DESCRIPTION OF THE TASK:
Below is some data. Retype exactly the lines starting at the one with "The starting design is" and ending at the one with "## Round 1: E14D and A21Y".

[Records from a dataset]
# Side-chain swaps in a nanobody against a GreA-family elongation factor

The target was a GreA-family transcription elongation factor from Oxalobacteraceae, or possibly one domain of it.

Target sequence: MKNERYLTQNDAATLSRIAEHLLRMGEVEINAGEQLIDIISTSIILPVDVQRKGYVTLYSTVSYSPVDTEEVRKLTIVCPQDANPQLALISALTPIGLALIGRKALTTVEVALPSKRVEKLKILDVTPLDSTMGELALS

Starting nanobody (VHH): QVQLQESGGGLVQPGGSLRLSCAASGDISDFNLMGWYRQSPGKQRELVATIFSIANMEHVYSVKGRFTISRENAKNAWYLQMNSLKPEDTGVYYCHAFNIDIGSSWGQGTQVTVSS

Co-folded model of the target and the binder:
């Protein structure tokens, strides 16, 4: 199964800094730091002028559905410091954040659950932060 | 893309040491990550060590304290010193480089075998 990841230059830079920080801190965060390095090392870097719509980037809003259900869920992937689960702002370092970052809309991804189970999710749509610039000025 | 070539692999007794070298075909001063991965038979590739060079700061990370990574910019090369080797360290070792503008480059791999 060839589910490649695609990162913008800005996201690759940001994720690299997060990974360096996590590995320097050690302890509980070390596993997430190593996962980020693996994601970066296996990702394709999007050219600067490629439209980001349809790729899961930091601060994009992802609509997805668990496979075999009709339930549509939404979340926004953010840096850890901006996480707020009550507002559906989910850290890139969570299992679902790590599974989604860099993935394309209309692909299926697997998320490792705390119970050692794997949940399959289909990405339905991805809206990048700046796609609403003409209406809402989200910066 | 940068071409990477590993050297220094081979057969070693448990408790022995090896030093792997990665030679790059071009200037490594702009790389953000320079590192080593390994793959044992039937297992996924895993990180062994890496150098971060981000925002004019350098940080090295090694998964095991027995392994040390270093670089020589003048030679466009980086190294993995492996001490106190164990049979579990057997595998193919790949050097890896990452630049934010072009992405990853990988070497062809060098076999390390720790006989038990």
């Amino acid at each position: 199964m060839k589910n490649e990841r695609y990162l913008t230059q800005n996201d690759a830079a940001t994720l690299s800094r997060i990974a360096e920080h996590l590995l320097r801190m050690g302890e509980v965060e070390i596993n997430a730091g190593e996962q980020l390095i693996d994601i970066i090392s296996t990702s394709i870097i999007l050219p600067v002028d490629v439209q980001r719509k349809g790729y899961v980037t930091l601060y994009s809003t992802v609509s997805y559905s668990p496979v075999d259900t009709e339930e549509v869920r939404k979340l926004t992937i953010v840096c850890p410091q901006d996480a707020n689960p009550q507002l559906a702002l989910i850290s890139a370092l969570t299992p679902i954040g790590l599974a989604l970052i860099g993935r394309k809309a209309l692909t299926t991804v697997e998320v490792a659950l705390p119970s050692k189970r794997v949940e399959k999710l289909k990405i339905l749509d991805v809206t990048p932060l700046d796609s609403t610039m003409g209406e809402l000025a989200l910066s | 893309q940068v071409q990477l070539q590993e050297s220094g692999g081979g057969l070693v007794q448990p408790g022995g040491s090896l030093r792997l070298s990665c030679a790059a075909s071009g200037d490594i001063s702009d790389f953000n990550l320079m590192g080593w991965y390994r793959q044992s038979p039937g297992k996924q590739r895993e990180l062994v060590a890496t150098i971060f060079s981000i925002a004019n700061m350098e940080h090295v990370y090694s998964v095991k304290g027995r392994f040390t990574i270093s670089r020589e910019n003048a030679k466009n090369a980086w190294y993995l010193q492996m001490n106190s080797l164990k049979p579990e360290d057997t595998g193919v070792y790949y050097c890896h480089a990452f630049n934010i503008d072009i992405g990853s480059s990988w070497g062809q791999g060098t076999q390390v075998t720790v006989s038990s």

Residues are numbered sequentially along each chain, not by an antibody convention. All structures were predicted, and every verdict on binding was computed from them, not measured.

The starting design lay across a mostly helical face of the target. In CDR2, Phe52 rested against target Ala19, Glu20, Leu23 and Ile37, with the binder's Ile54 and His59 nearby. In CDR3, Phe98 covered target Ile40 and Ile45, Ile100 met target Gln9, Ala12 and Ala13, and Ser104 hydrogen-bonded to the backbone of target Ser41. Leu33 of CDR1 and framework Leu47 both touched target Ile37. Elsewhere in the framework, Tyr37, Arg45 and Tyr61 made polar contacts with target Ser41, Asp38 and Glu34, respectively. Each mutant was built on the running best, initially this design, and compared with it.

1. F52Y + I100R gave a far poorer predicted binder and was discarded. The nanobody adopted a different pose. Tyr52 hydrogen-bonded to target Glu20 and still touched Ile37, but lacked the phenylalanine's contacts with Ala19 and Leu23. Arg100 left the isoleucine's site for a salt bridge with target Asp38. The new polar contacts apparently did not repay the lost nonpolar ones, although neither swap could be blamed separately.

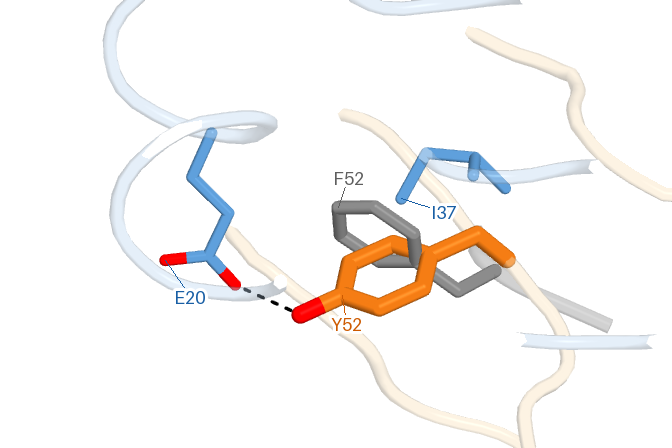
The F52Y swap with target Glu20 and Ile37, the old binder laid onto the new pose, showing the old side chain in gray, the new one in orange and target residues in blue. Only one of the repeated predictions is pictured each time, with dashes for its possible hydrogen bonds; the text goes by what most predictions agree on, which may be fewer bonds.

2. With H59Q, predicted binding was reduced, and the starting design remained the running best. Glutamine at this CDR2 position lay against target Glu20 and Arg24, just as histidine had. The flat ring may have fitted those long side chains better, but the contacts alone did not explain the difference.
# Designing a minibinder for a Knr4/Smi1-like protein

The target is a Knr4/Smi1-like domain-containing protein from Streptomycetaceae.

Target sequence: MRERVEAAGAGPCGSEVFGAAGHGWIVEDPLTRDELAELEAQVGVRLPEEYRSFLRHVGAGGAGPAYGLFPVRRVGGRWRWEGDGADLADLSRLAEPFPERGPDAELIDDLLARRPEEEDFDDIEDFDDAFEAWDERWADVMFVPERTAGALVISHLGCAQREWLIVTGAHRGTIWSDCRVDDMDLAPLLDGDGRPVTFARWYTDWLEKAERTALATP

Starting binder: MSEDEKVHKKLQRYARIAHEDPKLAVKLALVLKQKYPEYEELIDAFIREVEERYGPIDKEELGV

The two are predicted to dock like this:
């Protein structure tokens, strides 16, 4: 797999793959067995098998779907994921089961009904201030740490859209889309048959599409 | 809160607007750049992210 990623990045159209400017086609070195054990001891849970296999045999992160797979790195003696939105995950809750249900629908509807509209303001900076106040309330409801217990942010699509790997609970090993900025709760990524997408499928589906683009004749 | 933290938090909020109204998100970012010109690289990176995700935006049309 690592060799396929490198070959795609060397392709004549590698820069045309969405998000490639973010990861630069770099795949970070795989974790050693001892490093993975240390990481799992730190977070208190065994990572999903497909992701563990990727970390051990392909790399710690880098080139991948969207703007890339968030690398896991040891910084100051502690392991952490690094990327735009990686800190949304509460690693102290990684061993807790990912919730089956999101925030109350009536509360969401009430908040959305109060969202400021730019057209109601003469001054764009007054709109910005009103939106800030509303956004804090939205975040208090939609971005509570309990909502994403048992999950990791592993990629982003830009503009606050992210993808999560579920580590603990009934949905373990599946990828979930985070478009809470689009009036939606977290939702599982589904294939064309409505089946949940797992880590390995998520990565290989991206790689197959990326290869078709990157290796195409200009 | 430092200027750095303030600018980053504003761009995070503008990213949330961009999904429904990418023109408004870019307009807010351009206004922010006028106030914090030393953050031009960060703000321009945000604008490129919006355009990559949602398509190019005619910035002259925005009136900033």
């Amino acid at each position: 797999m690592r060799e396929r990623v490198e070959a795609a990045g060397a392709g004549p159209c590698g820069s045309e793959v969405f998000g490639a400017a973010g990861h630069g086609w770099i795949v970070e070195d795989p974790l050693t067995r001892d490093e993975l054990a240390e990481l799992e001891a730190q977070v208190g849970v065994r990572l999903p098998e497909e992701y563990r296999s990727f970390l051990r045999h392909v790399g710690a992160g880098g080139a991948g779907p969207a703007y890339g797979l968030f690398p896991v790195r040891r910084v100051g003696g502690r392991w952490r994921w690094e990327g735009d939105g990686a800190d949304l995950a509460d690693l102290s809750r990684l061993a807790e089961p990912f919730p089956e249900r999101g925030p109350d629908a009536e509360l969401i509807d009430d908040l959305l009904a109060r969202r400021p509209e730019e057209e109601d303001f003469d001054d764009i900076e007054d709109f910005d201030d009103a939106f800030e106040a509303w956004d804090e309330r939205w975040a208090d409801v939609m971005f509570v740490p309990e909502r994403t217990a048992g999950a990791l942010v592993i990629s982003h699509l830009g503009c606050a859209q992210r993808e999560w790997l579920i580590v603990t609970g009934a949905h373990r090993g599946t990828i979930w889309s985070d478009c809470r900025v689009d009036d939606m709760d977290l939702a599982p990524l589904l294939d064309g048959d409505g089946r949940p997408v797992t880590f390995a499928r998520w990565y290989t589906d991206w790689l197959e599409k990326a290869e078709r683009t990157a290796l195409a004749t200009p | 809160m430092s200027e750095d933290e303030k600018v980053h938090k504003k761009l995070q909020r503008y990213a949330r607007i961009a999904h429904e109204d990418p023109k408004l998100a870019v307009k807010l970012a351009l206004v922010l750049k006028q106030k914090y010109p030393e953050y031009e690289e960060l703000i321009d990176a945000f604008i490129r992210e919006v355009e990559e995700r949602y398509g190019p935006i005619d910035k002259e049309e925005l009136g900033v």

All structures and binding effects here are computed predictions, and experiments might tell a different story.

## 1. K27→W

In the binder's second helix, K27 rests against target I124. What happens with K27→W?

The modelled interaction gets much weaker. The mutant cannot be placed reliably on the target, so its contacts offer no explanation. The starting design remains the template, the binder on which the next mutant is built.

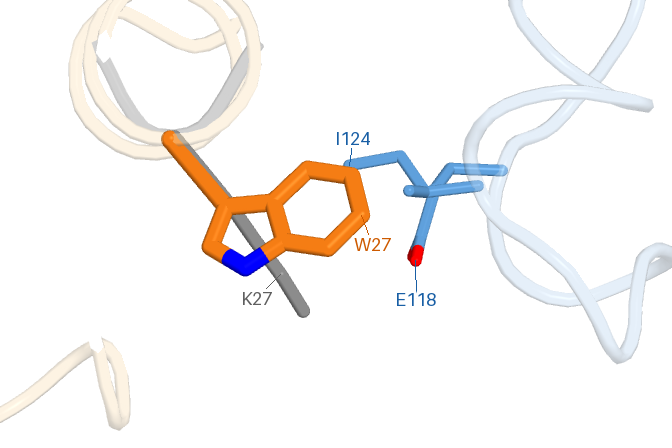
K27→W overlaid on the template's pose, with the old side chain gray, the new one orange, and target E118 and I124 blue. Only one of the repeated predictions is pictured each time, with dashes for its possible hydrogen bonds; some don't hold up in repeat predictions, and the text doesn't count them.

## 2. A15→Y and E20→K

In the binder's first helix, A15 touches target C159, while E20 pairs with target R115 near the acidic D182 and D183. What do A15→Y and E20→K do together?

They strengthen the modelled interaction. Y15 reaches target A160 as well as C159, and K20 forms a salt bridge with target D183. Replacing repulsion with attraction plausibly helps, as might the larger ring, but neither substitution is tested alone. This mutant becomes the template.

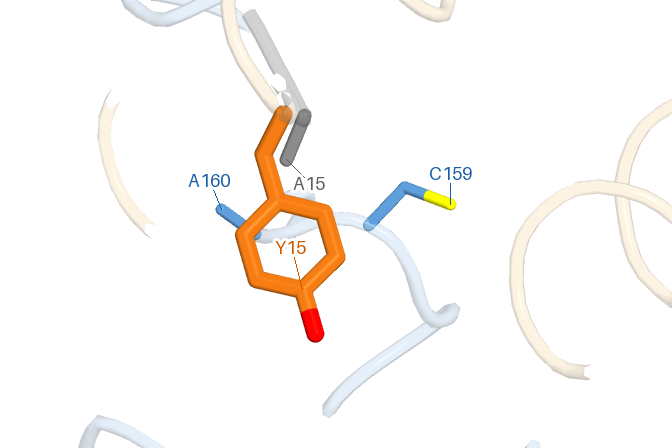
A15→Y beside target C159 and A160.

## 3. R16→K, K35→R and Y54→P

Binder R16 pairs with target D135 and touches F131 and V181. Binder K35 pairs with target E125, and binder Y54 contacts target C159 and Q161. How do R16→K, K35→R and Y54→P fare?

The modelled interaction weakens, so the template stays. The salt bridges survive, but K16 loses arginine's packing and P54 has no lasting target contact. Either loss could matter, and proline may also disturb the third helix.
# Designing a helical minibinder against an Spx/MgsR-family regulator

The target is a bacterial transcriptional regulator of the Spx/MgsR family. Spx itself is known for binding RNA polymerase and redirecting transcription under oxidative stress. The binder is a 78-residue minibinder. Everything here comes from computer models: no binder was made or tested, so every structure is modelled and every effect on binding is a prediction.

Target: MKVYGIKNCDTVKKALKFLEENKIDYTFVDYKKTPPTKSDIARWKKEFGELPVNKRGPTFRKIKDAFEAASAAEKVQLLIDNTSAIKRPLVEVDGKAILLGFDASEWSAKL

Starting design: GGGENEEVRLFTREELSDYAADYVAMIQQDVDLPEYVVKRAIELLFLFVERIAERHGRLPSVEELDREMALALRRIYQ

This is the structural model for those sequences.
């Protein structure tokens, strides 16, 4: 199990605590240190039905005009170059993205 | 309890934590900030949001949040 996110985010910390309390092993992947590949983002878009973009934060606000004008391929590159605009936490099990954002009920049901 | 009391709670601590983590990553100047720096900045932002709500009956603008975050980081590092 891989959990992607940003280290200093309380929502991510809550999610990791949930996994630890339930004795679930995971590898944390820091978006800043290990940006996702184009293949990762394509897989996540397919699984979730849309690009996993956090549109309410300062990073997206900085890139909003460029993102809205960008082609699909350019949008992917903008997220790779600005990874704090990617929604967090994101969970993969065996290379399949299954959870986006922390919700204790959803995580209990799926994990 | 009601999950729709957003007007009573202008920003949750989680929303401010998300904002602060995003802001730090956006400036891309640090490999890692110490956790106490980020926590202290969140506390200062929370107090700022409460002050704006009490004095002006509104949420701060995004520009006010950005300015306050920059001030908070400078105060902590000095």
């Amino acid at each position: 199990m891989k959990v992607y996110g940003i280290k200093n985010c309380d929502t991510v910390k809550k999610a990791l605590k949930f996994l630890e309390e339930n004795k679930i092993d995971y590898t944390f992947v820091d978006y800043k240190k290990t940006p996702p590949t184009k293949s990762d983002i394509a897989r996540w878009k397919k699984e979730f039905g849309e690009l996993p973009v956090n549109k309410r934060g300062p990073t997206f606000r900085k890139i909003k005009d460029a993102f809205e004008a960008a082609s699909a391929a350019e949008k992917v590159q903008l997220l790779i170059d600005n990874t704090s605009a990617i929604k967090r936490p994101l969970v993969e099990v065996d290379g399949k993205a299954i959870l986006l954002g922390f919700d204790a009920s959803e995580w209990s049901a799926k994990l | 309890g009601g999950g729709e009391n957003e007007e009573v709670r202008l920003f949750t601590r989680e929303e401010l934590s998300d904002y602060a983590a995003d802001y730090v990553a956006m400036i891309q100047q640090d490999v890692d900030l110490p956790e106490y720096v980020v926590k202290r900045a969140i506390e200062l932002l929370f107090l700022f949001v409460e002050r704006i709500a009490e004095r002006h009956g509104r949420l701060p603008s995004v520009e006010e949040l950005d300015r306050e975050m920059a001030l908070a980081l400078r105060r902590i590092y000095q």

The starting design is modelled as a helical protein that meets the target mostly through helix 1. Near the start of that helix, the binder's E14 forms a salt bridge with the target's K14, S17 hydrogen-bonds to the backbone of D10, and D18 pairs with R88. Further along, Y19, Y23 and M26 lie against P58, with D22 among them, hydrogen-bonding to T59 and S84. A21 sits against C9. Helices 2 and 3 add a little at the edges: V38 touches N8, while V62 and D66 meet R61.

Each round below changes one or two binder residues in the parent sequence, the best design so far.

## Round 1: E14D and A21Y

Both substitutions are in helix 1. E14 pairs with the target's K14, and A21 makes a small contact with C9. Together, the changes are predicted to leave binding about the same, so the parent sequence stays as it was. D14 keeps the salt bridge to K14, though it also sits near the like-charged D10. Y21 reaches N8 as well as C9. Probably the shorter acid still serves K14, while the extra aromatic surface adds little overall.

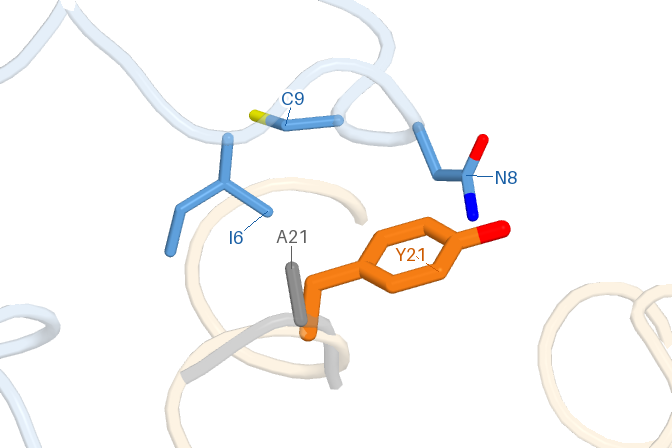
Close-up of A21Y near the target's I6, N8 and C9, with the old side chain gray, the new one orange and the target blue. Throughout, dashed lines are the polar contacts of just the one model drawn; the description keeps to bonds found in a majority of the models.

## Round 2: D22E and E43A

REPLY TO THE TASK:
The starting design is modelled as a helical protein that meets the target mostly through helix 1. Near the start of that helix, the binder's E14 forms a salt bridge with the target's K14, S17 hydrogen-bonds to the backbone of D10, and D18 pairs with R88. Further along, Y19, Y23 and M26 lie against P58, with D22 among them, hydrogen-bonding to T59 and S84. A21 sits against C9. Helices 2 and 3 add a little at the edges: V38 touches N8, while V62 and D66 meet R61.

Each round below changes one or two binder residues in the parent sequence, the best design so far.

## Round 1: E14D and A21Y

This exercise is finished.